The history of cinema in Somalia stretches back to the newsreels and propaganda films which were shown during the colonial period of Italian Somaliland. Shot by an Italian film crew in Somalia, and based on the buildup to the Second Italo-Ethiopian War, the propaganda work Sentinels of Bronze won a prize at the illustrious Venice Film Festival in 1937 for best Italian colonial film.
In 1960, the remnants of Italian Somaliland and British Somaliland united to form the Somali Republic, with a military coup in 1969 giving way to the Somali Democratic Republic in the form of a one-party socialist state. Cinema continued to flourish in an independent Somalia, driven by the riwaayado musicals with the odd historical documentary or epic drama based on the Dervish movement.
But by the late eighties, technological developments and internal strife saw some of the focus shift away from international film premieres towards the local television networks. And with the breakout of civil war in 1991, new film showings ground to a halt.
The Somali film industry has continued to thrive in pockets and spurts, particularly in diaspora communities, with Somaliwood birthing a new generation of action-oriented films out of its base in the Ohio capital of Columbus. But back in the Somali capital of Mogadishu, once home to so many cinema houses, the once thriving National Theatre has stood dormant.
Built by Chinese engineers and opened in 1967, the National Theatre of Somalia hosted famous bands like the Waaberi and served as a cultural landmark before being damaged during the early days of the civil war. Competing warlords used the bullet-strewn building as a base. A reopening ceremony in 2012 was broadcast on national television, but mere weeks later a suicide attack killed six people, including some of the country’s top sports officials.
After painstaking restoration efforts, once more backed by China while Somali filmmakers continue to be supported by international collaborators and regional grants, the National Theatre in Mogadishu was finally able to reopen. After paying the steep sum of $10 and passing through several security checkpoints, audience members were free to watch two short films by the local director IBrahim CM.
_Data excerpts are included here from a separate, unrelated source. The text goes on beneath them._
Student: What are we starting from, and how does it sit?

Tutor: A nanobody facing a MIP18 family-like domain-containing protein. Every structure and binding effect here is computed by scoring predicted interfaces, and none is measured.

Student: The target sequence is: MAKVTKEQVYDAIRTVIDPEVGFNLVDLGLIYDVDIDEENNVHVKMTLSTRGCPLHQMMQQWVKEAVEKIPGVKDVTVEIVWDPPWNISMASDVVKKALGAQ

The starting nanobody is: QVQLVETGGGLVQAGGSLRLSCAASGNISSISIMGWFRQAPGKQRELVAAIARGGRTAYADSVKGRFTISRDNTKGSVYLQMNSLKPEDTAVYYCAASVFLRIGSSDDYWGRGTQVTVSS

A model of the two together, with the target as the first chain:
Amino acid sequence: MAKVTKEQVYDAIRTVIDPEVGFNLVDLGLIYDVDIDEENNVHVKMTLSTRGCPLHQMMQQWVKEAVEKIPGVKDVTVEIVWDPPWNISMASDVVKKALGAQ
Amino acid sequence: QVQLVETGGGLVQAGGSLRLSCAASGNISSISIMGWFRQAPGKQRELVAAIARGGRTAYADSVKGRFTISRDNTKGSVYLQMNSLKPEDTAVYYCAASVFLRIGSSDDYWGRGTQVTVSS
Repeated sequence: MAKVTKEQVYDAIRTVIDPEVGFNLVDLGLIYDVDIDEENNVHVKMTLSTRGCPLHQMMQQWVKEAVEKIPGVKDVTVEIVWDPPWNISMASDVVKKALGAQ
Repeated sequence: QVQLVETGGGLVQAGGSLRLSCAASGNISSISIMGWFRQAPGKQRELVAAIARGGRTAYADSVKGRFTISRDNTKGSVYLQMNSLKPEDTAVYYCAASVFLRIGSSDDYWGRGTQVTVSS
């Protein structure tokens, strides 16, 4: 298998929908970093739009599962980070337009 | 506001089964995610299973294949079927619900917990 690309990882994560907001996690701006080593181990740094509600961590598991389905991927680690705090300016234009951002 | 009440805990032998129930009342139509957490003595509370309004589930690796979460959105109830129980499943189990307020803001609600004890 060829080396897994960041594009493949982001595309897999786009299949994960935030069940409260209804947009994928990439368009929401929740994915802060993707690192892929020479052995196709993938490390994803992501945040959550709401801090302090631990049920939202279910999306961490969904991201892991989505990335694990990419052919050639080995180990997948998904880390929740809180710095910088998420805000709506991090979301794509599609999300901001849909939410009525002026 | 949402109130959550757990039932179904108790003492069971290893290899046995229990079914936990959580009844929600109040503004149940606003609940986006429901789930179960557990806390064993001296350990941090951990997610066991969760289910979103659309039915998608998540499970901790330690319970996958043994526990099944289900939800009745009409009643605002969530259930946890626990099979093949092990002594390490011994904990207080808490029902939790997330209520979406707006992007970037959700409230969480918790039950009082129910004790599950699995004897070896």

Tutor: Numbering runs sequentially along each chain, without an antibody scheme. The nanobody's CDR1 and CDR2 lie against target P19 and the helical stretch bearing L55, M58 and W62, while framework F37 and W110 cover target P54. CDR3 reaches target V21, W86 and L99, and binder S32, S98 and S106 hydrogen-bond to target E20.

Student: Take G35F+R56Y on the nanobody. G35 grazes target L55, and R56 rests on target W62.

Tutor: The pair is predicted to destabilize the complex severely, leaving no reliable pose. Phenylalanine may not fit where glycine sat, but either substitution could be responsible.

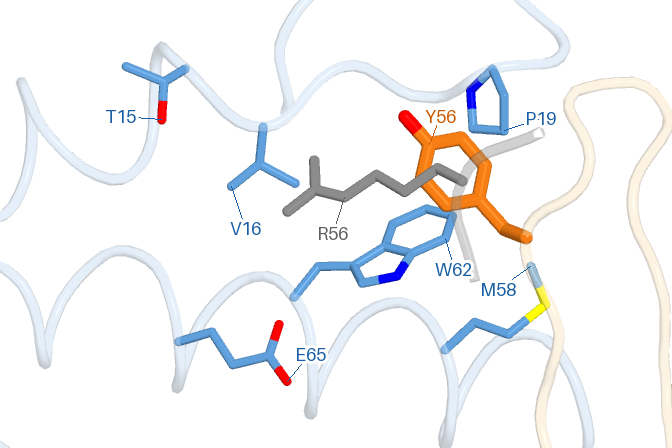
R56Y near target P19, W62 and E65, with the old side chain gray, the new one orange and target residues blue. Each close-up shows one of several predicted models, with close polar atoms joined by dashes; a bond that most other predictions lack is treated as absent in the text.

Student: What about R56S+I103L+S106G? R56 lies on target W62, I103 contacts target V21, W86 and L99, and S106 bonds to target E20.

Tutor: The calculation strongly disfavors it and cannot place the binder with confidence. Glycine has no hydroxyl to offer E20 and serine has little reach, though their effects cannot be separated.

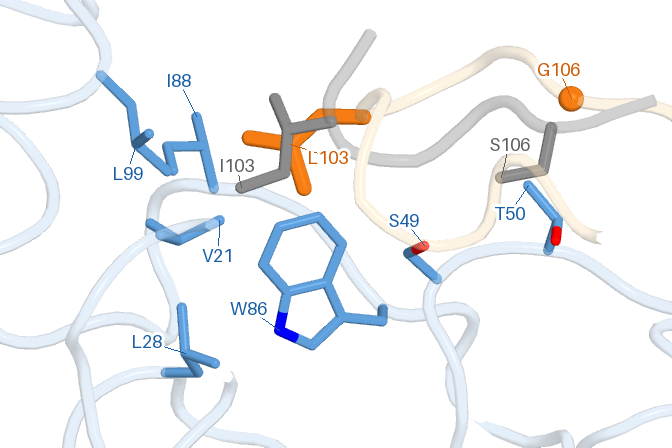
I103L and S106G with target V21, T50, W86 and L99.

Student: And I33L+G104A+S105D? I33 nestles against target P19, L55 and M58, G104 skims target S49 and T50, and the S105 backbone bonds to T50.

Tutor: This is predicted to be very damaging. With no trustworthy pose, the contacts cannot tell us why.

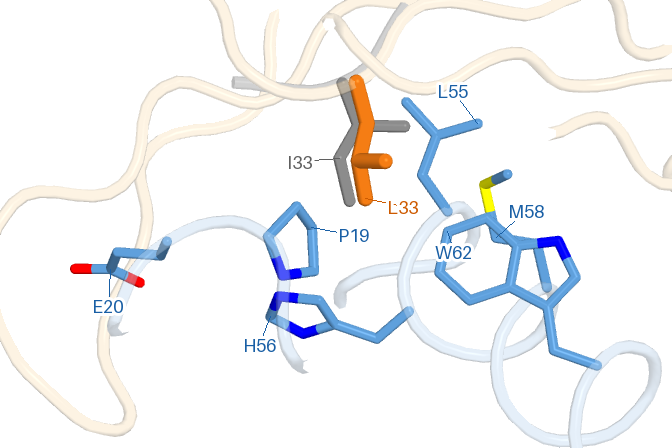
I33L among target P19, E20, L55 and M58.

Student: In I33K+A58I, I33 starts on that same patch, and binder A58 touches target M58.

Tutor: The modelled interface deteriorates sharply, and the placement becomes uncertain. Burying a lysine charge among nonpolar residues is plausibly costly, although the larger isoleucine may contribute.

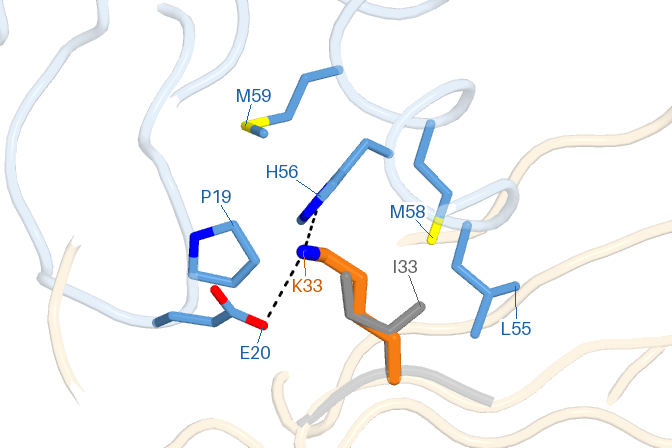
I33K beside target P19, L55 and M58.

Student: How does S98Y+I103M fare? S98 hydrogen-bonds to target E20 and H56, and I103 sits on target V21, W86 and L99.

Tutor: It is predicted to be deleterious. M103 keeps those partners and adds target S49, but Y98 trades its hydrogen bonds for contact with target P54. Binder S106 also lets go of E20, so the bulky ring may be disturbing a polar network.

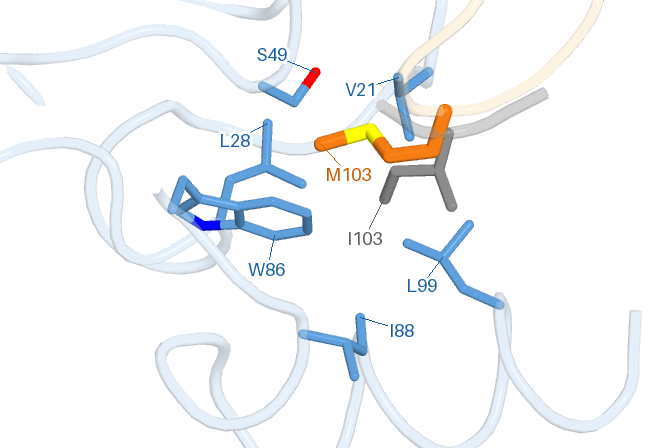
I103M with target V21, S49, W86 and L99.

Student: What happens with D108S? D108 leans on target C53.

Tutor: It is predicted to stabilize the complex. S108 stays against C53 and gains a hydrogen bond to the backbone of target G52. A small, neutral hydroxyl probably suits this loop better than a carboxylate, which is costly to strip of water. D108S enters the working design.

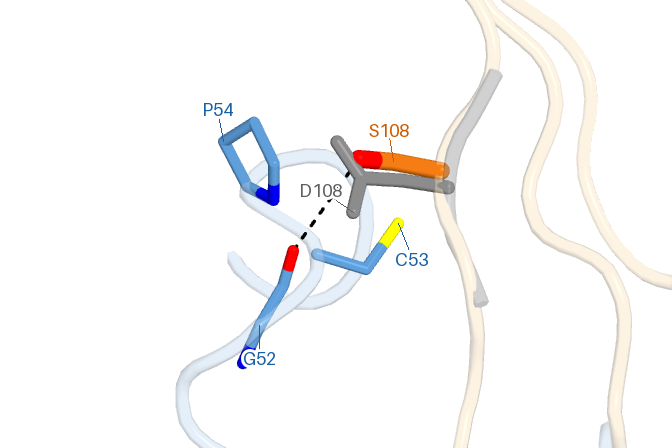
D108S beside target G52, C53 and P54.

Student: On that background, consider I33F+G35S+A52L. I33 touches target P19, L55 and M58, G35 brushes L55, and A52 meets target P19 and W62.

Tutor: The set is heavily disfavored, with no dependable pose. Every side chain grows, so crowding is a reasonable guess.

A horror story about a single woman who moves into an empty house and a dark romantic comedy, the star of the films Hoos and Date from Hell is the 24-year-old Kaif Jama. The screenwriter and actress said ‘This means something for everyone including me. This is for every Somali who wants to make movies’, adding ‘if our own movies come to cinema and TVs then every single Somali person and child will be shaped and influenced by their own culture’.